Adds LaPere: "Student entrepreneurs operate under very unique parameters, but we're sitting next to them in classes, we're up late working in Brody like they are. We're embedded in their networks because we are their networks."
As the sun sets on the Homewood campus on a cold, windy Wednesday in March, three students huddle around a table strewn with winter coats and laptop sleeves. Anthony Garay sits across from two students who are new members of the Hatchery. They've been developing a mobile app that alerts users to available study areas around campus. Garay asks them questions about their prospective launch date to gauge their venture's progress.
"I think April, for a prototype, is doable," says sophomore Jamie Chen, an economics and public health studies major. She glances sideways at her teammate, Madison Bozich, before clarifying her answer. "I think we could get at least one sensor that hooks up to an app—that if you go in front of the sensor, the app tells you whether you moved. That's the minimum viable product."
They've already done some market research for their idea, finding corporate parallels that use motion sensors to track employee movement throughout a building. Garay advises them to look into other potential competitor markets.
"What you're really looking at is a product with two customers—the students and the universities," he says. "It's not just an A to B business, it's more like A to B to C."
The women nod and take notes. During a break, Chen shakes off her nerves.
"This is great," she says, laughing. "I feel like I'm meeting with my guidance counselor."
None of them gives any indication that they're ready to wrap up their meeting, despite having just finished an 80-minute Hatchery workshop on the fundamentals of incorporating a business. The workshop, led by students from the University of Baltimore School of Law and overseen by intellectual property expert Max Oppenheimer, attracted a few students unaffiliated with TCO Labs, but mainly drew members of the Hatchery cohort, who raised questions about tax liability, LLCs, and logos.

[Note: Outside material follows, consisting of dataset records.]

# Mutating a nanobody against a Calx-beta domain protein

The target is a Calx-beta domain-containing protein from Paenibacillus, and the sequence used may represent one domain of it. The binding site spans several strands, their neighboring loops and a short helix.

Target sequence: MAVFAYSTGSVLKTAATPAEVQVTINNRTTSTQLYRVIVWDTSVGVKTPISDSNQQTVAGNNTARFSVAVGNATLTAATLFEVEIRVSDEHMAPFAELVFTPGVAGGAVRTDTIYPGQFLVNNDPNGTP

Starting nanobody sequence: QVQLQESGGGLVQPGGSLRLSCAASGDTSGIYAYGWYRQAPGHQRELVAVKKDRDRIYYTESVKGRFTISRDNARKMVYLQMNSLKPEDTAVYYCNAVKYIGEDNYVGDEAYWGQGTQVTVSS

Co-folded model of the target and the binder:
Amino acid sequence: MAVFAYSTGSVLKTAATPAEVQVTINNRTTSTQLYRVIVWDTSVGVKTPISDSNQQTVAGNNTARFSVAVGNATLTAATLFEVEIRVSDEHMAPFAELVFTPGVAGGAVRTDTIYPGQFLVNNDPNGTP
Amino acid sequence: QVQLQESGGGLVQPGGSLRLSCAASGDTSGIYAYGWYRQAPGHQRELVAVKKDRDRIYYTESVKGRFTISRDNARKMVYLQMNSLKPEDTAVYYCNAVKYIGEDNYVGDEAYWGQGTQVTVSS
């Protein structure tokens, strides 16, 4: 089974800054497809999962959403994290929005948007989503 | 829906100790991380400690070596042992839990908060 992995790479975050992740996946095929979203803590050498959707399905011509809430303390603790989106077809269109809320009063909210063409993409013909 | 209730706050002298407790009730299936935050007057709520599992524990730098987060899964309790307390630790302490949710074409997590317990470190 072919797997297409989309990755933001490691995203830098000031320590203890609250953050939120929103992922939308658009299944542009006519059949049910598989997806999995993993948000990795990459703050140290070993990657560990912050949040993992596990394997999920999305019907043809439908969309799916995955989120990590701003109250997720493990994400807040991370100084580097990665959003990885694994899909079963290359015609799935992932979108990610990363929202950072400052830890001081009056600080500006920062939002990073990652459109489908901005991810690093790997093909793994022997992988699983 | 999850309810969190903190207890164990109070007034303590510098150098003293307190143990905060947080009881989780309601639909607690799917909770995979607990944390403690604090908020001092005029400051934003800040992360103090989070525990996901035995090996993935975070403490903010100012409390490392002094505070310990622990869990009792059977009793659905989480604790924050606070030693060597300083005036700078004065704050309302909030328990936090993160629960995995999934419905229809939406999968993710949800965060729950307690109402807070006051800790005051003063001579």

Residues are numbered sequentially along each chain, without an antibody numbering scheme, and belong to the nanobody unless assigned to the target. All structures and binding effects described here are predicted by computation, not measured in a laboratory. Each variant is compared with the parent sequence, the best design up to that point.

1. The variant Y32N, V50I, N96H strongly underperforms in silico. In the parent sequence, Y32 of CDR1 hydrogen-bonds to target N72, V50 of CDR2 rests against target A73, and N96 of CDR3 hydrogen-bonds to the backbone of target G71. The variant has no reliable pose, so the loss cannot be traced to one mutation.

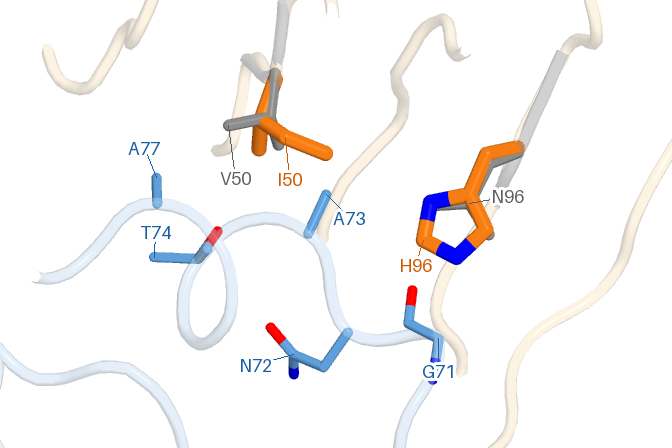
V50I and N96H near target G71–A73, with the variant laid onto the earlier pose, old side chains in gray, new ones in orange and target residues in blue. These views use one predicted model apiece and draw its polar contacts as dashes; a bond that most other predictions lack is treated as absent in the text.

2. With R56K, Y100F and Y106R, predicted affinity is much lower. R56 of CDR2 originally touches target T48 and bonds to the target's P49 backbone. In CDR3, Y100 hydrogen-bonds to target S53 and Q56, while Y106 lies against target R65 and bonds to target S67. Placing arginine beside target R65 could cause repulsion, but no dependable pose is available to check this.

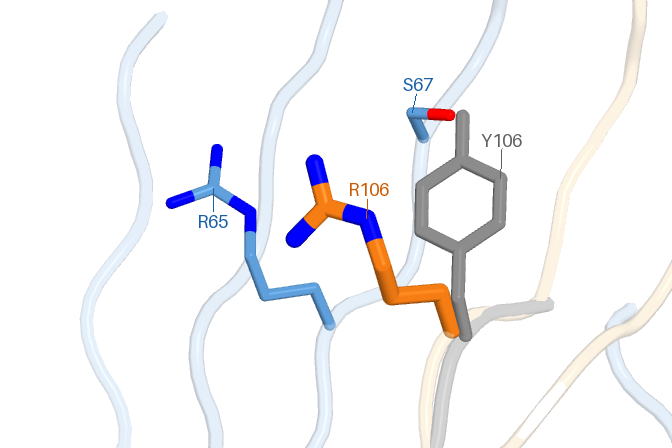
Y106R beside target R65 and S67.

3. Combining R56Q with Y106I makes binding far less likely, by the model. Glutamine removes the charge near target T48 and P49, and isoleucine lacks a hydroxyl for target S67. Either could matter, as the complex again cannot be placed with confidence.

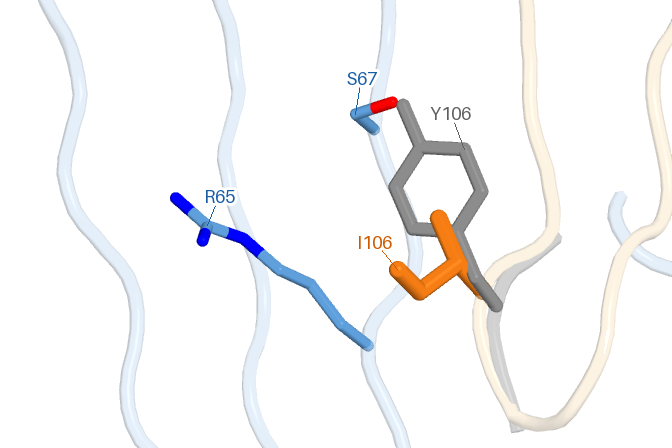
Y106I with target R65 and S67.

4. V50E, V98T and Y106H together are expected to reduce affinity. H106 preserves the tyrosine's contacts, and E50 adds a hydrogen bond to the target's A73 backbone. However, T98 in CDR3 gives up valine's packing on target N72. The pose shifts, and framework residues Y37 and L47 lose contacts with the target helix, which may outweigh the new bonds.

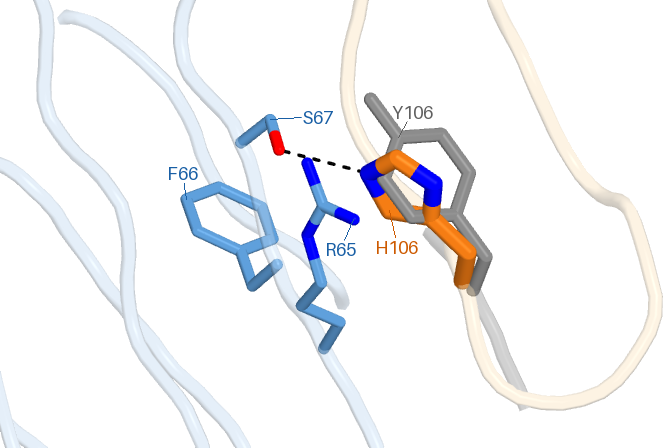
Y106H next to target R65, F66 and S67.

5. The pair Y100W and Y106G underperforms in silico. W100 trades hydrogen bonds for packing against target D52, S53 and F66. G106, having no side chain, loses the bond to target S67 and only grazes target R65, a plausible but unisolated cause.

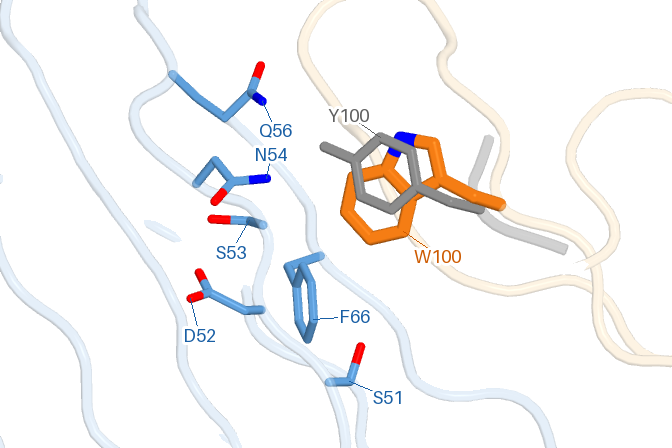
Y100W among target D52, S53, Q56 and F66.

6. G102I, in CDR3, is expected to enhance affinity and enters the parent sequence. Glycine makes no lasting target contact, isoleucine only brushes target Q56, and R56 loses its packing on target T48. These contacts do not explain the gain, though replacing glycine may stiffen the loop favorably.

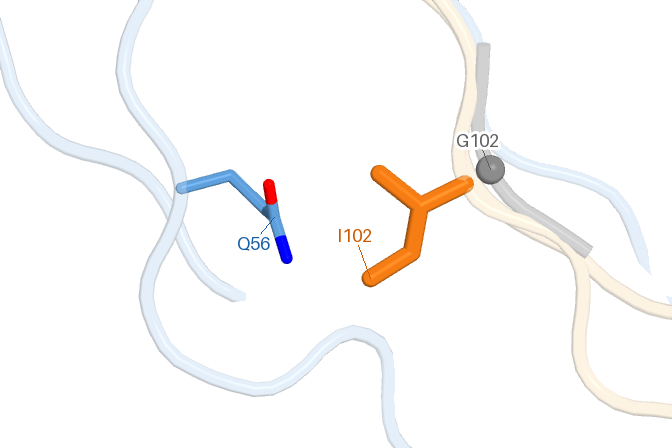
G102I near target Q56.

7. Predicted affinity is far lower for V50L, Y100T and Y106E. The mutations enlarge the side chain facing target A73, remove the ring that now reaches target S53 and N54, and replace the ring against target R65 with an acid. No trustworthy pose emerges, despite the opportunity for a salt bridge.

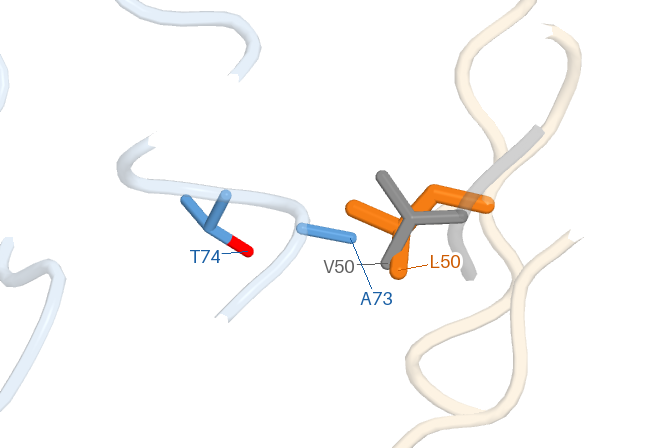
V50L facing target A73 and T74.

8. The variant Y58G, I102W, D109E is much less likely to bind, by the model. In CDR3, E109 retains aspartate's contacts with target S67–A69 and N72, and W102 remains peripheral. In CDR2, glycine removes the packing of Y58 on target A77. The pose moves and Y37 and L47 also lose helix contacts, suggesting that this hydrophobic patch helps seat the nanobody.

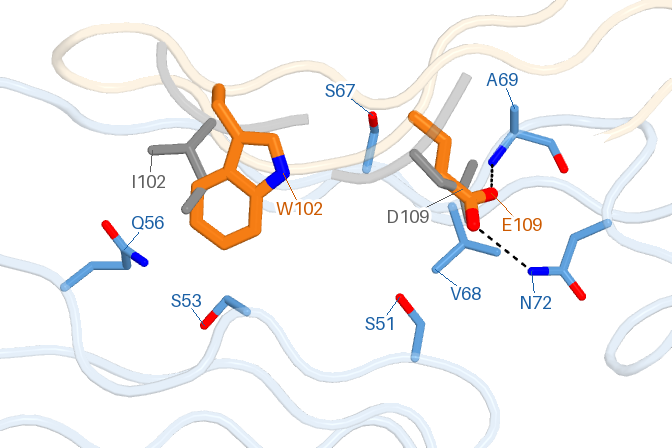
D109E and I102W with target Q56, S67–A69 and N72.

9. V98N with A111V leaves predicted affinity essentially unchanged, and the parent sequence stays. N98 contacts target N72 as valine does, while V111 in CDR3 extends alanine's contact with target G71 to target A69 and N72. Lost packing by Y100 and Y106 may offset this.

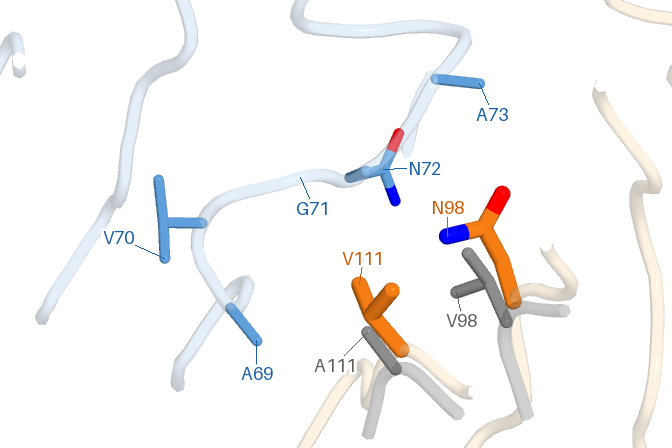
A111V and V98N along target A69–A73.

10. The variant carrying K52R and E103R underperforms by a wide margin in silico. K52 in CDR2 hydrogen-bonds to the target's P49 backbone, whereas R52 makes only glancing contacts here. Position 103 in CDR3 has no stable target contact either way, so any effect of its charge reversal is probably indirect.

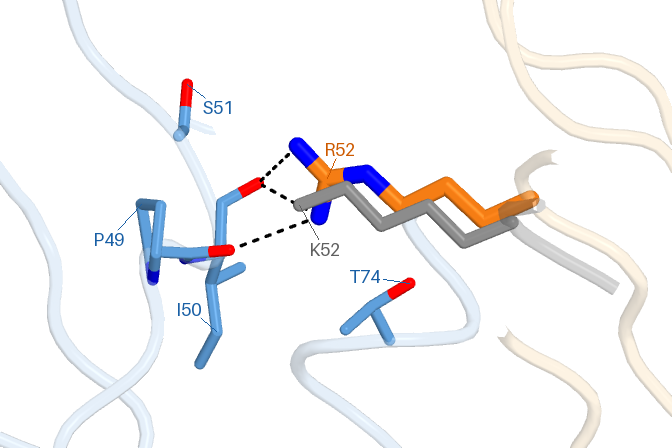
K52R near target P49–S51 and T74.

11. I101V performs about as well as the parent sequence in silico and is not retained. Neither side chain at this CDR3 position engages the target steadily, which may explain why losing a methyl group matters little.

This month the teams also met, digitally and in person, with professional mentors LaPere recruited from the Venture for America network. These pros provide industry-specific knowledge to teams and prepare them for pitching and promoting their businesses.
The teams will show off their newfound business know-how during the Hatch 2018 conference in April, where they will present their ventures to their peers and potential investors. There, they will compete for cash prizes. The Spring 2018 cohort officially ends May 4, but LaPere hints that the support offered by the incubator will continue beyond then.
Debanik Purkayastha, a biomedical engineering and computer science major, says working with the Hatchery has been a valuable experience. He's part of the venture Collab, which seeks to create an app-based social network for creative people to collaborate on projects. LaPere serves as his team's student mentor.
"It's so nice to just connect with other people who are student entrepreneurs," he says. "Pava's been giving us deadlines and goals to reach by the end of the semester, and the network of people here has kept us motivated and let us set our vision and keep moving, and keep making progress. The way this whole organization is framed makes us feel like what we're doing is valid and that we have the potential for success."